Di bagian akhir, terdapat lubang kecil tempat air panas mengalir. Air itu berasal dari teko yang dicantolkan di bagian kayu fondasi robot dan diberi alat penghantar panas untuk mendidihkannya. Robot bikinan Febrian benar-benar seperti barista otomatis, berfungsi menyeduh kopi. Pantas saja, robot ciptaannya itu menuai pujian dari Kepala Dinas Kebersihan dan Pertamanan (DKP) Sidoarjo M. Bahrul Amig serta Kabid Pengembangan Dinas Pendidikan (Dispendik) Sidoarjo Sri Sutarsi.
Sejak masih duduk di kelas I SDN Kemiri, Febrian memang sangat suka dengan segala sesuatu yang berhubungan dengan listrik. Sampai-sampai, saat berusia 7 tahun, putra sulung pasangan Harsono dan Nina Dewi Sugiarti itu pernah mencoba menyetrumkan jari-jarinya ke aliran listrik rumahnya. Sontak, dia langsung berteriak kesakitan kala itu. ’’Penasaran bagaimana rasanya,’’ ucapnya mengenang keisengannya itu, lalu tertawa lepas.

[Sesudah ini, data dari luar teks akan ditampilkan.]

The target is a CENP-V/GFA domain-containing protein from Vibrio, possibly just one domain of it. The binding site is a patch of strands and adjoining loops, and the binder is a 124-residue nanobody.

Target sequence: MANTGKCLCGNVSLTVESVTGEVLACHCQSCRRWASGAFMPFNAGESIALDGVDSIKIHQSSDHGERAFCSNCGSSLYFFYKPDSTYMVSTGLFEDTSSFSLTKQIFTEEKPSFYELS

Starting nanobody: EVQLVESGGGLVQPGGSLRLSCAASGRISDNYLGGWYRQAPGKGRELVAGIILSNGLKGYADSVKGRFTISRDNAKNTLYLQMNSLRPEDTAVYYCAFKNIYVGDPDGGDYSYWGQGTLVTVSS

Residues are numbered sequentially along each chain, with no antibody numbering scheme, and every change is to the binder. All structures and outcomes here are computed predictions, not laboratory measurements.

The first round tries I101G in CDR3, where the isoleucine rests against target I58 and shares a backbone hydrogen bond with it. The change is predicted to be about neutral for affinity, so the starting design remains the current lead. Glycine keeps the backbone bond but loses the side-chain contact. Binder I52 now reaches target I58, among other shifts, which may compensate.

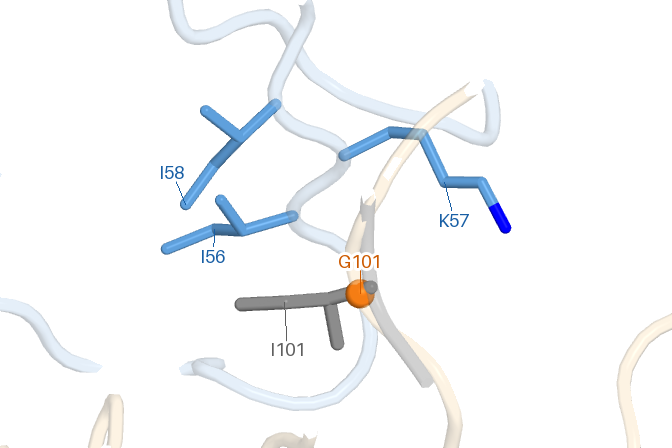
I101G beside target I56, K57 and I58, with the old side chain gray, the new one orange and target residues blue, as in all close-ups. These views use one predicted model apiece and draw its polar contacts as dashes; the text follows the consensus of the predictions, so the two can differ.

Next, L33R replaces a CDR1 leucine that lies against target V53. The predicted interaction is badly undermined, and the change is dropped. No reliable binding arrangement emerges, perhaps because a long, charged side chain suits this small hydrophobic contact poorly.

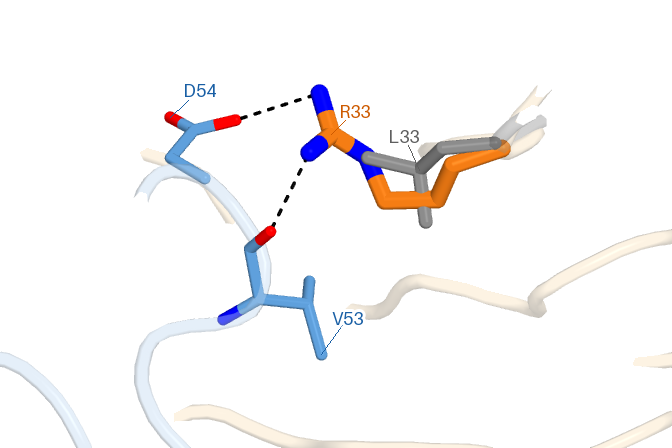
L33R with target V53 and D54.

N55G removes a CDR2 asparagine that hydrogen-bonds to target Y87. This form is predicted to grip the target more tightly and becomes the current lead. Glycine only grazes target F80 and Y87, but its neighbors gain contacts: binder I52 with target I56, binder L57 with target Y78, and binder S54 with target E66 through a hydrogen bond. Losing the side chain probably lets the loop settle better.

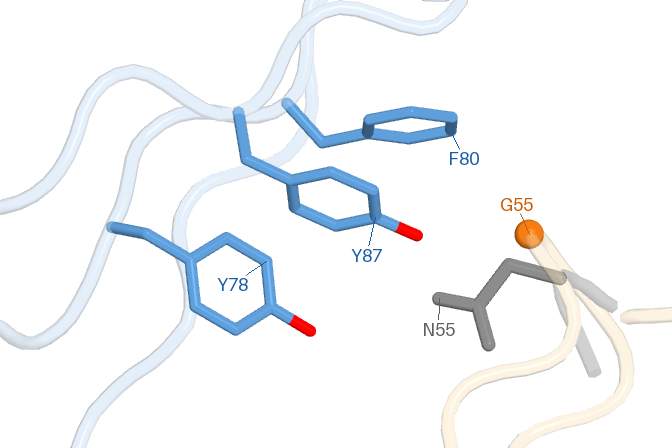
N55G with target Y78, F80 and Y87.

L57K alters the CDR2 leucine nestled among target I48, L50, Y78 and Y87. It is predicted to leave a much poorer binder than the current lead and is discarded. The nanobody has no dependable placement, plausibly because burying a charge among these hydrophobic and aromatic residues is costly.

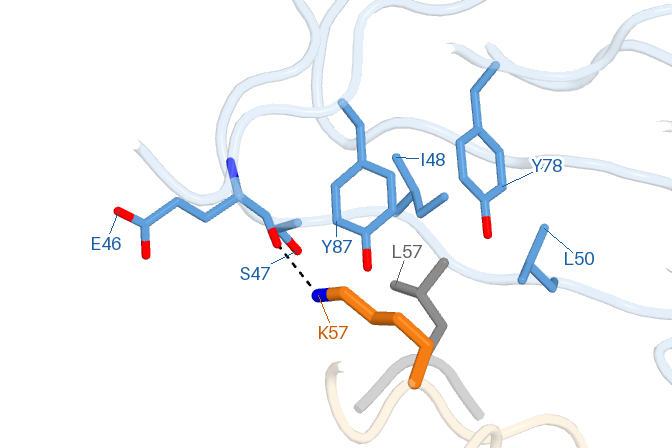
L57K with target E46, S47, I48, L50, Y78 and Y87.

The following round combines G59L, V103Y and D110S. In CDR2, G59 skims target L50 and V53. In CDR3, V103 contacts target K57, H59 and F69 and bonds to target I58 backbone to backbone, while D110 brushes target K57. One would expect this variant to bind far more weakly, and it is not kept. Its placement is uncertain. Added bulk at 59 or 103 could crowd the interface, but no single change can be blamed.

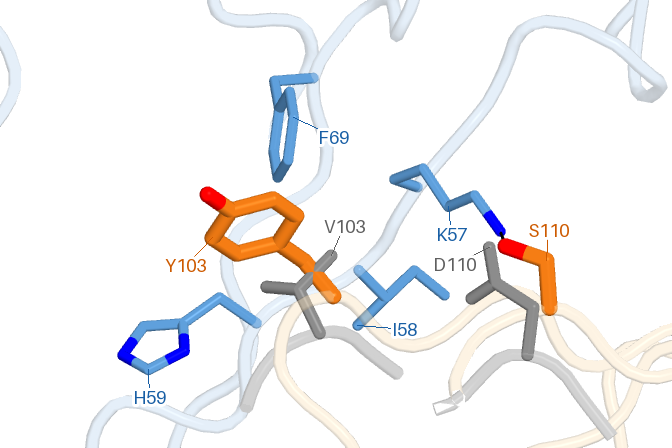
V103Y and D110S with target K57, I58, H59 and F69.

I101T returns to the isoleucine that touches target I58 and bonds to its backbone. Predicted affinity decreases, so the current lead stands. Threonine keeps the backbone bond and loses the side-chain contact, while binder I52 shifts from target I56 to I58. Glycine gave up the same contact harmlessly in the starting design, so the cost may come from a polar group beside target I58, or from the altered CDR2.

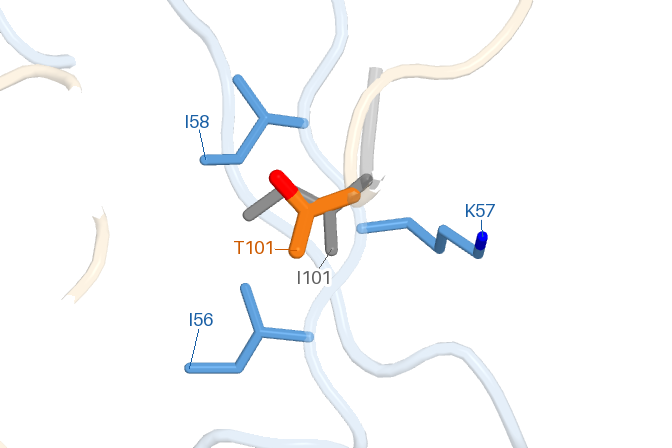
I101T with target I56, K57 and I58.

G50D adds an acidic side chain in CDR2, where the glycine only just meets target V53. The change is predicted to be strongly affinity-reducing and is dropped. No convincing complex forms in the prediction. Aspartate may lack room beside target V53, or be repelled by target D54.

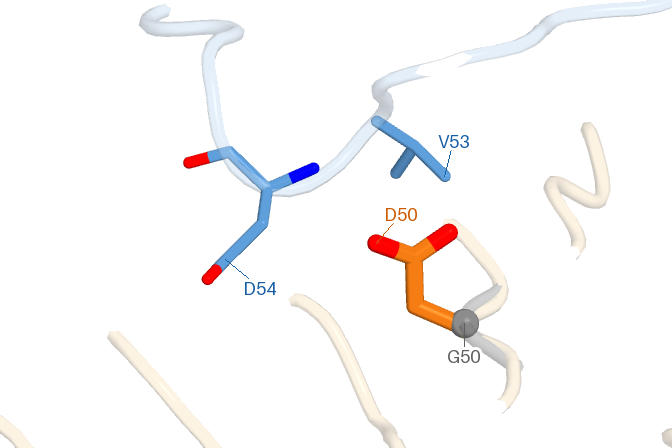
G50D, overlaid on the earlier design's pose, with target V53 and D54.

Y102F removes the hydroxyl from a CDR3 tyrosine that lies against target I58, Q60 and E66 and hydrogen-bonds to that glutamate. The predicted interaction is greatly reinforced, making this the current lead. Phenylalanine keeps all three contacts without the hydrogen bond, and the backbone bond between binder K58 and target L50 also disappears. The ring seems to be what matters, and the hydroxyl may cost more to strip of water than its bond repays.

Saat kelas II SD, Febrian mulai belajar menyalakan lampu light emitting diode (LED) dengan kekuatan kabel-kabel charger telepon seluler. ’’Aku cobacoba saja. Pasang, lepas, pasang lagi, lepas lagi sampai cocok dan nyala,’’ jelas Febrian. Salah satu lampu LED di ruang tamu rumahnya yang bisa menyala terang merupakan hasil modifikasi Febrian. Semua tekniknya itu awalnya dipelajari Febrian secara otodidak. Hanya bermodal penasaran dan nggak takut kesetrum atau meledak.
Naik kelas III SD, Febrian makin piawai membuka tutup beberapa alat elektronik. Bahkan, dia bisa memutar baut di sudut-sudut sebuah remote hanya dengan kukunya dengan alur baut mikro yang mengikat alat berwarna hitam tersebut. Bakat Febrian makin terarah saat bergabung dalam ekstrakurikuler robotika MTsN Sidoarjo sejak awal masuk jenjang sekolah menengah.

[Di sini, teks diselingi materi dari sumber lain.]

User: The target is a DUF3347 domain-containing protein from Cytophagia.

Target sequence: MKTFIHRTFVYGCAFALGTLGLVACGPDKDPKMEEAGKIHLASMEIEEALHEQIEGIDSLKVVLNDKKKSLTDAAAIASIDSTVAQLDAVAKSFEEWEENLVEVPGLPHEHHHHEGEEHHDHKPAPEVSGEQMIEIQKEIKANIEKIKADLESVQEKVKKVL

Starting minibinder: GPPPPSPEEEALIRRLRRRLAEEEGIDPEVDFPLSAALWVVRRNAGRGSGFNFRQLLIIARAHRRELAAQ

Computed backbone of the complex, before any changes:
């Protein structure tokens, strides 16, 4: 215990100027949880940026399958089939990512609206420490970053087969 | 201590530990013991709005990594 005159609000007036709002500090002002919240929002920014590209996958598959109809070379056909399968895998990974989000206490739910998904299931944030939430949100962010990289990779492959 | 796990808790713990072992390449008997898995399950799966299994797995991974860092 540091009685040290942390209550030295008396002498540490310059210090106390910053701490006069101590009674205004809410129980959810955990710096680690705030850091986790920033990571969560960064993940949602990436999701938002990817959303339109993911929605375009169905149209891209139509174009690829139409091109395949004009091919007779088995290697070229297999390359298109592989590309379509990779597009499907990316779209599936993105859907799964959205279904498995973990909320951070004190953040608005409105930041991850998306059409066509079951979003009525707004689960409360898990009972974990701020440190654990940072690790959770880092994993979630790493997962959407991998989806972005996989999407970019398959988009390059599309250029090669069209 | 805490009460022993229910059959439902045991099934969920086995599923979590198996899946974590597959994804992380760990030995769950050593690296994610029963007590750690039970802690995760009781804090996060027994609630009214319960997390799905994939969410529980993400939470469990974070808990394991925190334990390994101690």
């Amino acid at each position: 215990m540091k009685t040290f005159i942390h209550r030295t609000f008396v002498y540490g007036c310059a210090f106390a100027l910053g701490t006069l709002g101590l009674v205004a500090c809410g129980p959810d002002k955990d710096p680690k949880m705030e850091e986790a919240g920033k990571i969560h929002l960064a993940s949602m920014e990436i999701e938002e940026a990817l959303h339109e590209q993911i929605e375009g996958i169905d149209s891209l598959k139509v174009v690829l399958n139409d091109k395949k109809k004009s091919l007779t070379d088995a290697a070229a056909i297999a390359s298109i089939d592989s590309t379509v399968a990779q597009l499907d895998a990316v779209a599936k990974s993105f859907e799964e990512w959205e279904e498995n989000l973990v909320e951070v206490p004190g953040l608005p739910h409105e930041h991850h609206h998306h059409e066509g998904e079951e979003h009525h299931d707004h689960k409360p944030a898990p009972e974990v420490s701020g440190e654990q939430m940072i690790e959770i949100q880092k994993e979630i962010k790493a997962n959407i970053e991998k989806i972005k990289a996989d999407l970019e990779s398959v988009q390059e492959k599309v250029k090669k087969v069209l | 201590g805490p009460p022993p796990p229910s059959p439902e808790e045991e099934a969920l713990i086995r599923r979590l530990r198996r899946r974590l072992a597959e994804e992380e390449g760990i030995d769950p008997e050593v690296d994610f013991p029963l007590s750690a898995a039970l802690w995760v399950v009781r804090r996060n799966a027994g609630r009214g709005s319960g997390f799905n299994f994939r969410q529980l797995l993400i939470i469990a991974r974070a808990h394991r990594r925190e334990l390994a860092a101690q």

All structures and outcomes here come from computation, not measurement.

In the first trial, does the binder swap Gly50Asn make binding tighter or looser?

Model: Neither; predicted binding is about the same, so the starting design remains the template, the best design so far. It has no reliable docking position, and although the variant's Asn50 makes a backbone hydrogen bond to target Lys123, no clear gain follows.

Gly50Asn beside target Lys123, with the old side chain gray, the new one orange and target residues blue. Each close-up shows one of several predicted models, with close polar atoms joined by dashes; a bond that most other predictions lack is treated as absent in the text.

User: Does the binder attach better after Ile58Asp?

Kemahiran Febrian mengutak-atik alat elektronik juga bisa bermanfaat untuk membantu ayahnya mereparasi sistem audio mobil modifikasi. ’’Aku suka banget bongkarin power amplifier sound. Kadang aku setel middle, vokal, atau malah subwover ( bas, Red),’’ kata Febrian. Para tetangganya juga sering minta servis peranti rumah tangga. Mulai blender, kipas angin, sampai salon pengeras suara.

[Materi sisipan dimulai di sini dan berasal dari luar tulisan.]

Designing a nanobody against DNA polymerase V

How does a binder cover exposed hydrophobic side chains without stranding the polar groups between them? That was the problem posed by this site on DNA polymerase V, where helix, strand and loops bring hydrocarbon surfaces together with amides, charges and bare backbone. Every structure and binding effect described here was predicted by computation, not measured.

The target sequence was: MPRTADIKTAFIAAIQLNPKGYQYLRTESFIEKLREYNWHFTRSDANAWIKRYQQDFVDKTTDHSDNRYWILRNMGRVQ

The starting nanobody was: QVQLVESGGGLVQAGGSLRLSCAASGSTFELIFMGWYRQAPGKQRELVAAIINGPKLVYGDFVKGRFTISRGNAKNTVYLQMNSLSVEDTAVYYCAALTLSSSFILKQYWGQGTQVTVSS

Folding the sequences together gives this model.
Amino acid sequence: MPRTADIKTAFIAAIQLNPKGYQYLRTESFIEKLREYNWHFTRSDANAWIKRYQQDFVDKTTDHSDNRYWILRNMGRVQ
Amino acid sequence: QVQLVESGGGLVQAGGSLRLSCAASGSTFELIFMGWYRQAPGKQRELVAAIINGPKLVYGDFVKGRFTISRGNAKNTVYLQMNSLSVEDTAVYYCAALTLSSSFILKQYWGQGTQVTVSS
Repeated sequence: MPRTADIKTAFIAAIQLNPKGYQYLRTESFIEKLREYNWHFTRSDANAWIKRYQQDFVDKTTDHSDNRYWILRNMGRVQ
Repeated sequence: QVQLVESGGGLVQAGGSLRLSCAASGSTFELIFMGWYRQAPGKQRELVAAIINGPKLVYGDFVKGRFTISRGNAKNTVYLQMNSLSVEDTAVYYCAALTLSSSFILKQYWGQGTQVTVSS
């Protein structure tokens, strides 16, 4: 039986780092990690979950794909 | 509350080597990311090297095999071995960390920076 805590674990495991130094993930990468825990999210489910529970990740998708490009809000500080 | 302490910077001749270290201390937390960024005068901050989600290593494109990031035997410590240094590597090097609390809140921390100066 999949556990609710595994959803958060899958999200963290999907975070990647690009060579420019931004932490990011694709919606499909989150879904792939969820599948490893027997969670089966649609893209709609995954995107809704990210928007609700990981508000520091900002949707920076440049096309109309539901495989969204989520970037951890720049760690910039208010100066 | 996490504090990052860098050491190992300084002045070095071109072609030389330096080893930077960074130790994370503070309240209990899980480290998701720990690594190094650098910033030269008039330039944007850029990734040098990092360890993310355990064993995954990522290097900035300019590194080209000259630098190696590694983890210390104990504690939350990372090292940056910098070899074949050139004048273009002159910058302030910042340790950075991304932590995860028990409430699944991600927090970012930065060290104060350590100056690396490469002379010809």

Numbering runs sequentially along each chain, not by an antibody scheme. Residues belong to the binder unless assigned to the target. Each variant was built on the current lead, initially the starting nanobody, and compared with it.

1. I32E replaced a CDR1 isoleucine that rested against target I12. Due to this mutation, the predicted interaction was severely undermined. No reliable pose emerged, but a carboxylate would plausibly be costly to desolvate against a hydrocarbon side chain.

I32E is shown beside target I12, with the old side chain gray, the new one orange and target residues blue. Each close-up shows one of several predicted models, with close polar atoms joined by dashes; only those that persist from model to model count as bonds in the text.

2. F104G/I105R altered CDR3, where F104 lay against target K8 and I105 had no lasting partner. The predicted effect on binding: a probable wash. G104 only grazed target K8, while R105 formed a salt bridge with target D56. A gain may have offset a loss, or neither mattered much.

’’Sudah bisa. Soalnya, biasanya yang rusak ya itu-itu saja. Kalau nggak kapasitor, ya lilitannya,’’ ujar Febrian. Dia tidak pernah meminta bayaran buat jasanya membenahi peralatan rumah tangga tersebut. Namun, jika ada yang memberi, dia akan menerima dengan senang hati. ’’Lumayan buat tambah-tambah uang jajan,’’ ucapnya, lantas terkekeh.